TASK TO CARRY OUT:
Your output should be the lines from the one containing "## The binder's strands and loops" through the last line below, both ends included, exactly as written and free of pictures.

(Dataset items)
↓
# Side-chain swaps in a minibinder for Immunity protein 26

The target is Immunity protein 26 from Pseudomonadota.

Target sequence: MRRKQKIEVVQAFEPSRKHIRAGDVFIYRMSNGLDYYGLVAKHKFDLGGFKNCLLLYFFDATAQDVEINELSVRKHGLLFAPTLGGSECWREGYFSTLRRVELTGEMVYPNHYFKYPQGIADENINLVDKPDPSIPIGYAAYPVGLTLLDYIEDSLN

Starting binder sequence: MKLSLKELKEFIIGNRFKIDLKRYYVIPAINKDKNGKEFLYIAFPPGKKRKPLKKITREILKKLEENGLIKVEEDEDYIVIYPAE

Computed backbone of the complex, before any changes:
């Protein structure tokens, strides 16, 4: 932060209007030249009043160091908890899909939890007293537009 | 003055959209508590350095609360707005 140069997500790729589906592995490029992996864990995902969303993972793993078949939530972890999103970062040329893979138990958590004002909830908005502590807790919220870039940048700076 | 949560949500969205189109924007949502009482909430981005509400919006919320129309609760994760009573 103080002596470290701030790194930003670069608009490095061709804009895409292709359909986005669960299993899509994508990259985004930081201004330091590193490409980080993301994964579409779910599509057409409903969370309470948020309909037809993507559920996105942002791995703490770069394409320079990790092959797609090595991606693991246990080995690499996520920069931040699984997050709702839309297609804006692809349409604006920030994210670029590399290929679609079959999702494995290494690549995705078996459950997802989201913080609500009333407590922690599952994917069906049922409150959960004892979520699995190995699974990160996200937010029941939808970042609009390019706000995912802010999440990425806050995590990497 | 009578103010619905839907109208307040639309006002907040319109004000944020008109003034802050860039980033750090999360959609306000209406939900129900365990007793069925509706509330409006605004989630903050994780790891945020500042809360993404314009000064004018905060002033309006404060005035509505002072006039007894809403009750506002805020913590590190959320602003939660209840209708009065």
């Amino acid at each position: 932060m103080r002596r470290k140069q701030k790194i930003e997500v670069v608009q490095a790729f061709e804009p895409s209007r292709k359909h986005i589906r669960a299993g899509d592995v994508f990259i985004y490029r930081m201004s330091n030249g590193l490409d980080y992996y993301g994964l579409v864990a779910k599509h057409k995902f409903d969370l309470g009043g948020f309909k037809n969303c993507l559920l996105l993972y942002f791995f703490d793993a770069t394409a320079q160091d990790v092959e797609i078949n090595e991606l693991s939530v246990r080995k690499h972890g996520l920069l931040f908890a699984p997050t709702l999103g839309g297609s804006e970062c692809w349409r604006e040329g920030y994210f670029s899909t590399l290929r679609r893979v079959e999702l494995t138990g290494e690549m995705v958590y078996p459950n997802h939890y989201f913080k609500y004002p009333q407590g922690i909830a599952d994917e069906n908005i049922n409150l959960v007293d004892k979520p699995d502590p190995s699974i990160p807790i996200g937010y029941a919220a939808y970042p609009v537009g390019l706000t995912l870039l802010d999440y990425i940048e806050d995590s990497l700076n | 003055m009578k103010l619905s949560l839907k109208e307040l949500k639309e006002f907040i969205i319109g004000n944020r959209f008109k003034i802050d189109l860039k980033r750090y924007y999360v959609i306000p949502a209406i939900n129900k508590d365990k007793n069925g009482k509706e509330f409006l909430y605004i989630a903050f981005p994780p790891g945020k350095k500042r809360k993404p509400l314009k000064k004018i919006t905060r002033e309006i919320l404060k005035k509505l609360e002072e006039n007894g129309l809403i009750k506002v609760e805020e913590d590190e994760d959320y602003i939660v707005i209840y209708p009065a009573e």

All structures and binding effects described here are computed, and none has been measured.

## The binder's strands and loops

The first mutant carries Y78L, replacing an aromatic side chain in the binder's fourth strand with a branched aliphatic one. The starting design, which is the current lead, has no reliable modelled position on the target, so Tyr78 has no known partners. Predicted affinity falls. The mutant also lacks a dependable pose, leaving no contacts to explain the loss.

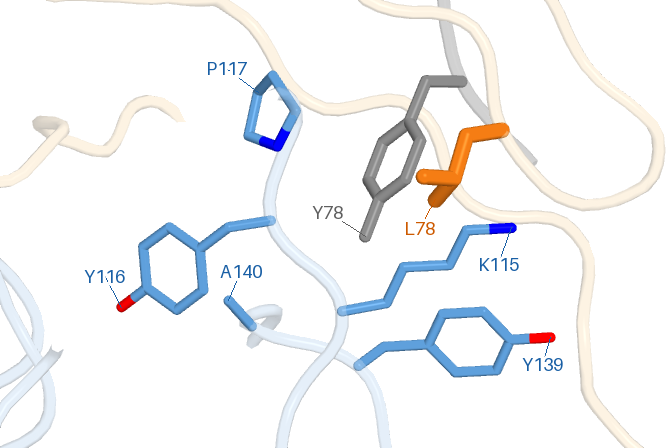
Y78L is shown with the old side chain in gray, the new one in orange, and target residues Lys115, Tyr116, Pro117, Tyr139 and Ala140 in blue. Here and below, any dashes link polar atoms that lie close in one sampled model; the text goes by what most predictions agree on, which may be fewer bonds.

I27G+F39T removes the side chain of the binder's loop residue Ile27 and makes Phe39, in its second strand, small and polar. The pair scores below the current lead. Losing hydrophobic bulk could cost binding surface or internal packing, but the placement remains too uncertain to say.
↑
REPLY TO THE TASK:
## The binder's strands and loops

The first mutant carries Y78L, replacing an aromatic side chain in the binder's fourth strand with a branched aliphatic one. The starting design, which is the current lead, has no reliable modelled position on the target, so Tyr78 has no known partners. Predicted affinity falls. The mutant also lacks a dependable pose, leaving no contacts to explain the loss.

Y78L is shown with the old side chain in gray, the new one in orange, and target residues Lys115, Tyr116, Pro117, Tyr139 and Ala140 in blue. Here and below, any dashes link polar atoms that lie close in one sampled model; the text goes by what most predictions agree on, which may be fewer bonds.

I27G+F39T removes the side chain of the binder's loop residue Ile27 and makes Phe39, in its second strand, small and polar. The pair scores below the current lead. Losing hydrophobic bulk could cost binding surface or internal packing, but the placement remains too uncertain to say.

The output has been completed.